L’amministrazione provinciale di Napoli l’aveva creata nel dicembre 2005 e pompata nel tempo di fiumi di milioni di euro pubblici con lo scopo di assorbire i circa 150 lavoratori socialmente utili rimasti disoccupati dopo la liquidazione della Smartway, una partecipata della Provincia: mission la manutenzione ordinaria delle strade provinciali, un autentico disastro di conti e di gestione. E in sei anni la Social Innovation Services (Sis), interamente in mano alla Provincia, che ha provato ad agire nel campo dei servizi sociali e alla persona, pare anch’essa avviata verso il fallimento.
Lo denunciano i sindacati e i dipendenti che nella mattinata del 13 dicembre sono saliti sui tetti dello stabile dove ha sede la società, in via Nuova Poggioreale, mentre una loro delegazione è in assemblea permanente nei locali della direzione aziendale. Sono a rischio circa 165 posti di lavoro. Al termine di una odissea economica e politica che fornisce ottimi argomenti in favore di quella parte della manovra del governo Monti che prevede l’abrogazione delle province. Una vicenda che accomuna centrosinistra e centrodestra in un unico calderone relativamente alle responsabilità del dissesto. Perché la Sis subentrò alla chiusura di Smartway prodotta col centrosinistra, e nacque fragile col centrosinistra (giunta del verde bassoliniano Dino Di Palma, oggi dirigente di Sel). Ed è andata avanti verso il baratro con il centrodestra (giunta del berlusconiano Luigi Cesaro, recentemente indagato nell’ambito dell’inchiesta su collusioni tra politica e camorra culminata in una richiesta di arresto alla Camera per Nicola Cosentino).
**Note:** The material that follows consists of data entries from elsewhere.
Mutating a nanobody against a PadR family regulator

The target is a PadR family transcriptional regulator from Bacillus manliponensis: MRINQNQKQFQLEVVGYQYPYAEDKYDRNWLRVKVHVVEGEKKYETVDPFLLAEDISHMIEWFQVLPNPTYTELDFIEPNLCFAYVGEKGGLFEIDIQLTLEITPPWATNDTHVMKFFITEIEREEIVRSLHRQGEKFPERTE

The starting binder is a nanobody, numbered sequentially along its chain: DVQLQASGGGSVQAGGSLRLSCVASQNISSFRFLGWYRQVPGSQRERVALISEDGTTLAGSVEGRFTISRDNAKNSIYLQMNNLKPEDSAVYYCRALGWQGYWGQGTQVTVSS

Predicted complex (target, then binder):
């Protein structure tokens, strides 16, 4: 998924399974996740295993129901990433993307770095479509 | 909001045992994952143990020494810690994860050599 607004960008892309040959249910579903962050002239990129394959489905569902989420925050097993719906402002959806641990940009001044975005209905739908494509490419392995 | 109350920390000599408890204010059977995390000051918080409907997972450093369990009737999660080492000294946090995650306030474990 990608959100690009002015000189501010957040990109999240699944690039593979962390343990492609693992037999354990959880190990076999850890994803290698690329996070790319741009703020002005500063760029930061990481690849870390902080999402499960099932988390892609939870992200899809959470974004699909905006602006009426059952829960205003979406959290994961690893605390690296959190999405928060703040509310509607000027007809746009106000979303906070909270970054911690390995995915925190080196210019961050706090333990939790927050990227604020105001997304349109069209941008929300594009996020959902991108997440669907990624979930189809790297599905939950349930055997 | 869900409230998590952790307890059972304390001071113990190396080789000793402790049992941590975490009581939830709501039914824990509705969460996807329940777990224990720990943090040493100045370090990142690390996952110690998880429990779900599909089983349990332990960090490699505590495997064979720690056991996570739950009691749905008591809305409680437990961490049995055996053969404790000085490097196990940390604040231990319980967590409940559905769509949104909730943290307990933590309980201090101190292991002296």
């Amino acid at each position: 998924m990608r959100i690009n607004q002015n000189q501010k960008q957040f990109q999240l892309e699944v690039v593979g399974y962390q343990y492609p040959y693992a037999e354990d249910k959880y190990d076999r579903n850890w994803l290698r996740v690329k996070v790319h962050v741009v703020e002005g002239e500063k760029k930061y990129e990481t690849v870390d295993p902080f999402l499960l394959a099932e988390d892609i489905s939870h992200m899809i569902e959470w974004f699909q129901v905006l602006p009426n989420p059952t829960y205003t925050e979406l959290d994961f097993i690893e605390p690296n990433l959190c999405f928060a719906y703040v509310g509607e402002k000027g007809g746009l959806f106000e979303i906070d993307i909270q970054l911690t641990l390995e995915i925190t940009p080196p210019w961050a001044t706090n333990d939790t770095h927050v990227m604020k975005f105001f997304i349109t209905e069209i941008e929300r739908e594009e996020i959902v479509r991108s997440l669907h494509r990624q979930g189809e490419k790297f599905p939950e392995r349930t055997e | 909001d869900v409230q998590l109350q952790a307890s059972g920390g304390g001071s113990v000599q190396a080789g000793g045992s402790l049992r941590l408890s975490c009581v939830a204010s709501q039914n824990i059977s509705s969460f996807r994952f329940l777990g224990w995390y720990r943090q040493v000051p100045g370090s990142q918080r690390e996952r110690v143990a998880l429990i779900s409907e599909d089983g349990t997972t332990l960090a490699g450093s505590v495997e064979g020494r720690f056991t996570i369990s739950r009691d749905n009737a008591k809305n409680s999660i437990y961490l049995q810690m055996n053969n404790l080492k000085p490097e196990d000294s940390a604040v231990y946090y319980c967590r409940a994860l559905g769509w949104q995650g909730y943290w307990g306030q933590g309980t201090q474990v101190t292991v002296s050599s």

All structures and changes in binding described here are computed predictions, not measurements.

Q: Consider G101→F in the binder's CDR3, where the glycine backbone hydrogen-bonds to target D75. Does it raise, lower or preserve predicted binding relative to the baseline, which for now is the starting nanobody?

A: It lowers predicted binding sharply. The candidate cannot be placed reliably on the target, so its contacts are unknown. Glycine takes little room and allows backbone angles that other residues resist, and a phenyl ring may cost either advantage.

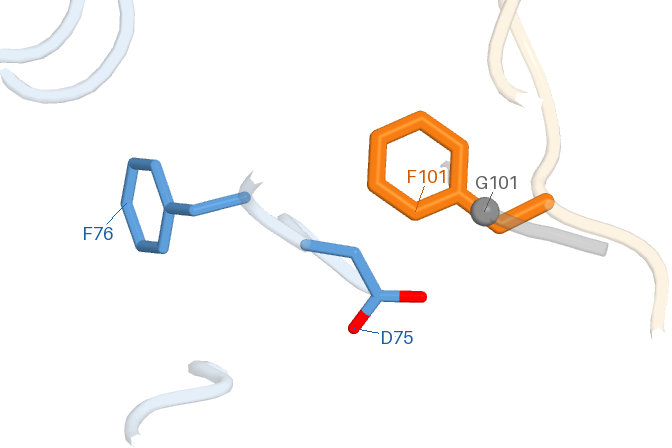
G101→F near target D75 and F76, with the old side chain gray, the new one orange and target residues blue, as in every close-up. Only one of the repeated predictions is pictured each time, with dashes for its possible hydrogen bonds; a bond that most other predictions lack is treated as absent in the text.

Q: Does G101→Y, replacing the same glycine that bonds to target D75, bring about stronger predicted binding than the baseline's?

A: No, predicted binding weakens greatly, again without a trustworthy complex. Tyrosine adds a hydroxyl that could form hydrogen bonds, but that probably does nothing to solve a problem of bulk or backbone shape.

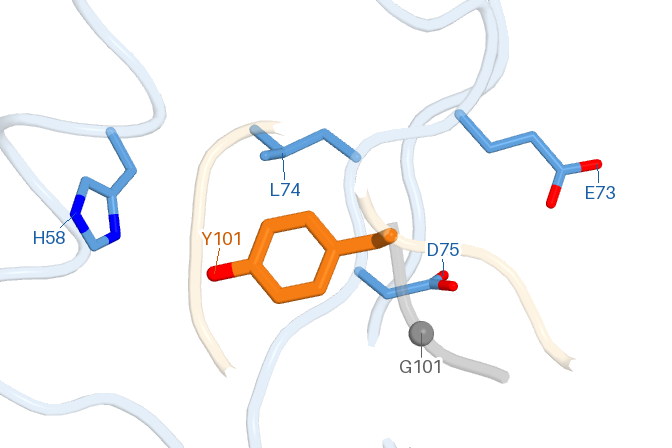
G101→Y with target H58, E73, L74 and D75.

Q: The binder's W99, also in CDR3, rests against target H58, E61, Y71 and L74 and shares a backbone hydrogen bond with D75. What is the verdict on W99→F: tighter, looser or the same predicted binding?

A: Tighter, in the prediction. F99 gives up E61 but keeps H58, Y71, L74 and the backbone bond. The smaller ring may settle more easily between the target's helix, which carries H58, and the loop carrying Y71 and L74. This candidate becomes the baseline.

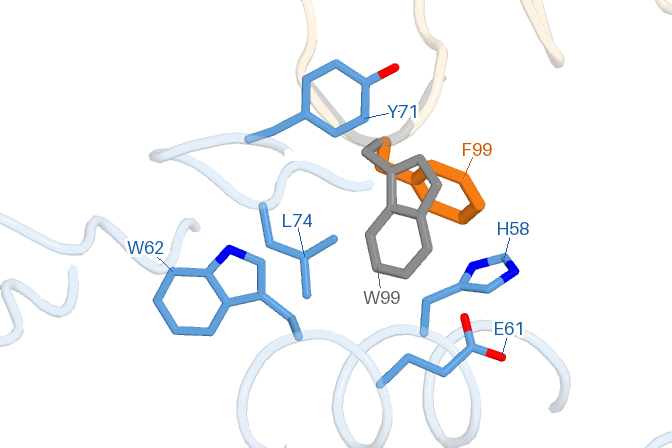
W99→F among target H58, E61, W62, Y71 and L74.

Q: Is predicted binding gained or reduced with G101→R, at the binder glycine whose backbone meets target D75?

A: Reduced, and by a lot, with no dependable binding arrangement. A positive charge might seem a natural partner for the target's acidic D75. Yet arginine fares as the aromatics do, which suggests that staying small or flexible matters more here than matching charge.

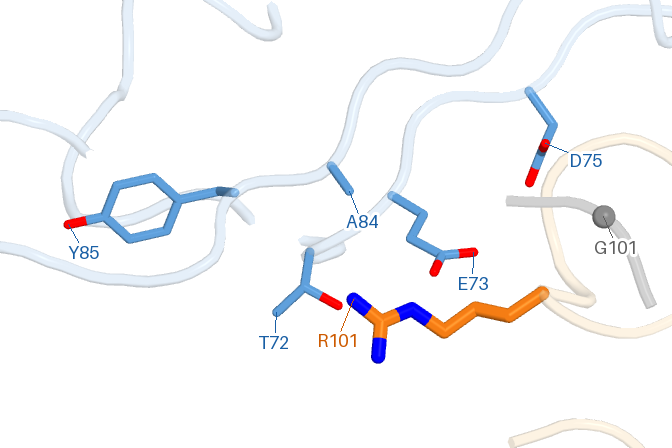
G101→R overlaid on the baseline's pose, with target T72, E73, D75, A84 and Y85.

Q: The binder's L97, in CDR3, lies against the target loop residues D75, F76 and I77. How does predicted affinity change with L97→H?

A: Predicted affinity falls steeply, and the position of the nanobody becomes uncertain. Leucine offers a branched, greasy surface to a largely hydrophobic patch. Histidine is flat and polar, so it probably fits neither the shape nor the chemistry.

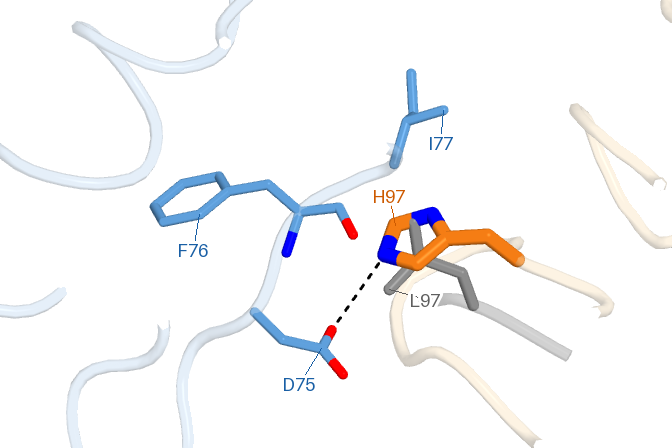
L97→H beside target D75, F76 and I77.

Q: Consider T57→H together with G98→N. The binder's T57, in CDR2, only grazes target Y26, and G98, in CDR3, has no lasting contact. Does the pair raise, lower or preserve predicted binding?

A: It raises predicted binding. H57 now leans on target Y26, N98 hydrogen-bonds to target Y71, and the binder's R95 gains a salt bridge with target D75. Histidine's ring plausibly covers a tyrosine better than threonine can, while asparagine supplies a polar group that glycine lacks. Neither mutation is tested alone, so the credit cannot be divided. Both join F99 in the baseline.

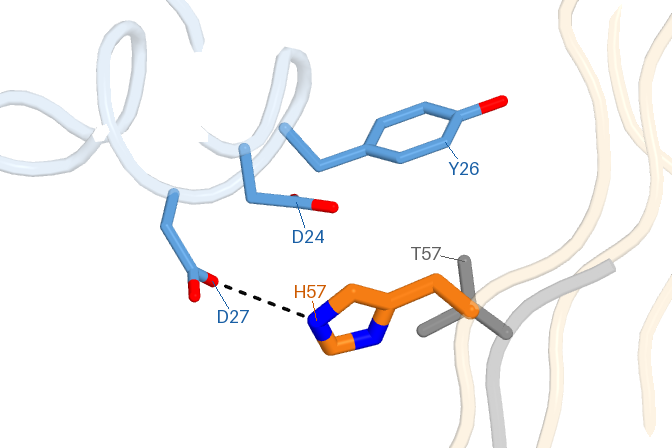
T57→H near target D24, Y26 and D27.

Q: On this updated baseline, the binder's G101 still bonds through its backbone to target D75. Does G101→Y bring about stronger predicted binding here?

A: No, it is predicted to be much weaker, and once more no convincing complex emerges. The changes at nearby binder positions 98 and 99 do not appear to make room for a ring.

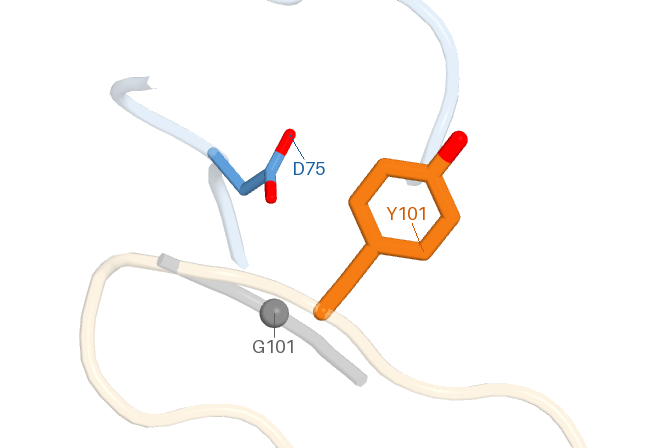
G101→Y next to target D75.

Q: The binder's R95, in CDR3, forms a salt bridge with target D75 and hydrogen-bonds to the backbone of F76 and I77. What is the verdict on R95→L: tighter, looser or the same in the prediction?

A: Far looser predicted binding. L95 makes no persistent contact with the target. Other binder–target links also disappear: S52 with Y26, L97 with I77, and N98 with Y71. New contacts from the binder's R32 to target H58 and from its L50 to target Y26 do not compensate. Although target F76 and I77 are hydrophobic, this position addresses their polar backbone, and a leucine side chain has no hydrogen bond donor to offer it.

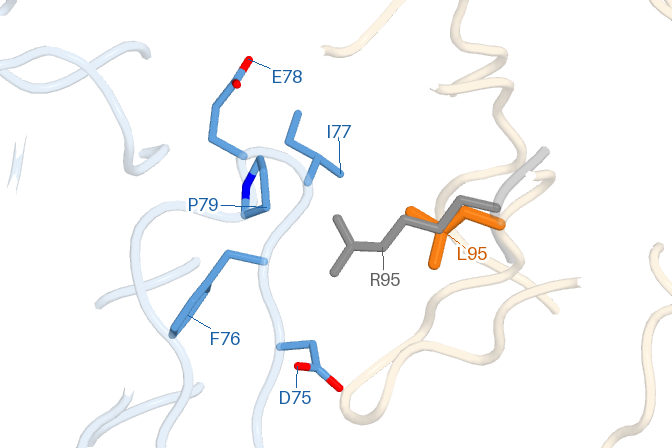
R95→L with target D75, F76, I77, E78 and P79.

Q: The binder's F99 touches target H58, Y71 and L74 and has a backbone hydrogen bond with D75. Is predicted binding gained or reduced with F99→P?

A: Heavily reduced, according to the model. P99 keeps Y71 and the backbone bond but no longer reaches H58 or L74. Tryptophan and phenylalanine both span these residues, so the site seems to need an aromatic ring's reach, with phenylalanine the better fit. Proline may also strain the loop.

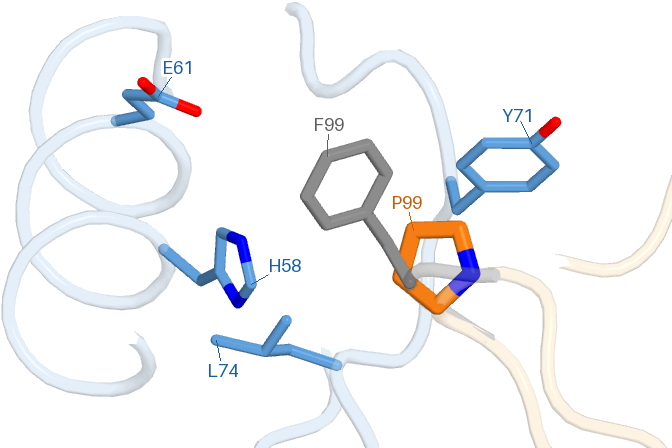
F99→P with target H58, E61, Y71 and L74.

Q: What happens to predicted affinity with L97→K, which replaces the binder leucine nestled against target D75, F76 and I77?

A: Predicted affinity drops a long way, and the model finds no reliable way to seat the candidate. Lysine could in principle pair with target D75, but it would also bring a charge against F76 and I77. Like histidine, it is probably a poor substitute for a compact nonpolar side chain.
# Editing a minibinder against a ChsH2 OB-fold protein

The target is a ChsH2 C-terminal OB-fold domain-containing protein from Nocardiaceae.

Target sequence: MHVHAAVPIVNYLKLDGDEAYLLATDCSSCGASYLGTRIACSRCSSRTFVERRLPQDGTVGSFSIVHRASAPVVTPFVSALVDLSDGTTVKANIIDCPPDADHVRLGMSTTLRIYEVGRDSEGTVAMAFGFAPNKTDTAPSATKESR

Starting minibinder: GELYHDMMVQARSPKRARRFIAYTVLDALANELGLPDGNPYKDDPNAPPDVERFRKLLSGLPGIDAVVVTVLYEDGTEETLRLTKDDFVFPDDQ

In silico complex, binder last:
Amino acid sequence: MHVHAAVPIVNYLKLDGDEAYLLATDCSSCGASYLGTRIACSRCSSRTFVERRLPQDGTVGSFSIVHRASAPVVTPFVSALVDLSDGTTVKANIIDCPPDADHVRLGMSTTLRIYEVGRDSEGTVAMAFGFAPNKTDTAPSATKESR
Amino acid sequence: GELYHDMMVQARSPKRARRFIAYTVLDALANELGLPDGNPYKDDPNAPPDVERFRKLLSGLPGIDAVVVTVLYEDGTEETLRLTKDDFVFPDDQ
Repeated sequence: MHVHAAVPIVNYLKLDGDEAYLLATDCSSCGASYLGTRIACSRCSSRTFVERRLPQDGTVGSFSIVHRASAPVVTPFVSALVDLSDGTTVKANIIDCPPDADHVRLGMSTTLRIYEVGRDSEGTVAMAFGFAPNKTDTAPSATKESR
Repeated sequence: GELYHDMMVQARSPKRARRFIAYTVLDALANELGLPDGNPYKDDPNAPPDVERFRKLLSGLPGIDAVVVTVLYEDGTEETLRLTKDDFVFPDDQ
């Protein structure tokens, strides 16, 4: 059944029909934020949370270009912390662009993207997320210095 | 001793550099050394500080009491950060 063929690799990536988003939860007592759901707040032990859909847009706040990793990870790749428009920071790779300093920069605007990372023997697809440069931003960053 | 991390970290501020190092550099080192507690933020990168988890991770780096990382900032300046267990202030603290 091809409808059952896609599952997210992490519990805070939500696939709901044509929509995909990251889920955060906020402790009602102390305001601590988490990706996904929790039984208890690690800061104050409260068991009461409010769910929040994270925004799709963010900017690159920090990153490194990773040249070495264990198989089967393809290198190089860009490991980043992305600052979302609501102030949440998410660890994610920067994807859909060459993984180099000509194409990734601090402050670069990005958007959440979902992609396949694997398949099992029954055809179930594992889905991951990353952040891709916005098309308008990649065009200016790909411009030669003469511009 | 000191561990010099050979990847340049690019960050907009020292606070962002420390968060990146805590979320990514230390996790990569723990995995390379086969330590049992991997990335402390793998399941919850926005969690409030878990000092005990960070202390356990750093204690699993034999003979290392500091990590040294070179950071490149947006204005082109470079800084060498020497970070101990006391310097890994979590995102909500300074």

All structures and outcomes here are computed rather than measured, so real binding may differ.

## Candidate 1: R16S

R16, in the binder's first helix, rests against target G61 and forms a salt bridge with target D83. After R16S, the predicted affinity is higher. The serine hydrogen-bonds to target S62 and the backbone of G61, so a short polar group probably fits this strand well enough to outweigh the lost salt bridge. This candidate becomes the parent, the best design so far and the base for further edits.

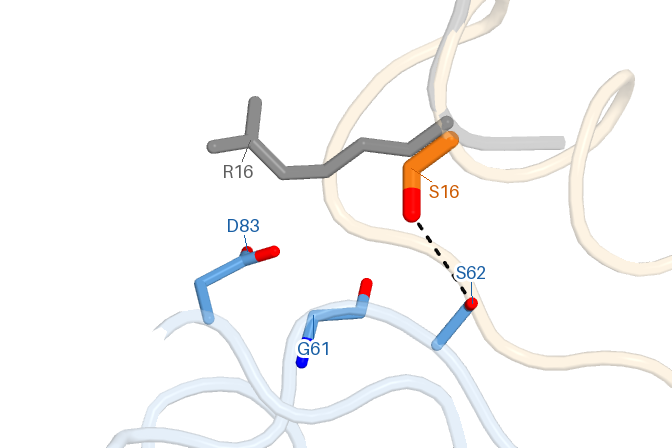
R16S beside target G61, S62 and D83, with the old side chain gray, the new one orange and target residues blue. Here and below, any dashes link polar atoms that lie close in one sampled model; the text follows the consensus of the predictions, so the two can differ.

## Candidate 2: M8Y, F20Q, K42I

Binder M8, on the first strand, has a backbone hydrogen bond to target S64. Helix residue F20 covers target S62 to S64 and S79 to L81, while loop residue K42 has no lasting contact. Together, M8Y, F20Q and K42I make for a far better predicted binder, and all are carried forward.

Capitale sociale ridotto da 2 milioni di euro a 120.000 euro, perdite per 1.283.000 euro al 30 settembre 2010, che sarebbero lievitate a oltre 2 milioni nell’anno che sta per concludersi, la Sis appare come un esempio di cattiva gestione e di sprechi, con poche mansioni da svolgere e diversi superstipendi da erogare. Il 29 novembre il consiglio provinciale ha approvato l’ennesima ricapitalizzazione salva-azienda. Subordinandola, però, all’approvazione di un piano industriale che riducesse il monte retribuzioni e rimettesse in carreggiata finanze e produttività della società pubblica. La delibera non è piaciuta alle rappresentanze dei lavoratori. “Le soluzioni proposte dalla proprietà per evitare il fallimento dell’azienda – si legge in un comunicato congiunto di Cgil – Filcams Fisascat – Cisl Uiltucs Cobas Lavoro Privato Sll Uap Ugl Usb – implicano un pesante taglio agli stipendi dei lavoratori, senza peraltro offrire alcuna prospettiva certa di rilancio aziendale, non esistendo all’oggi alcune ipotesi credibili in ordine a quali commesse affidarle e, soprattutto, con quali risorse finanziarie”.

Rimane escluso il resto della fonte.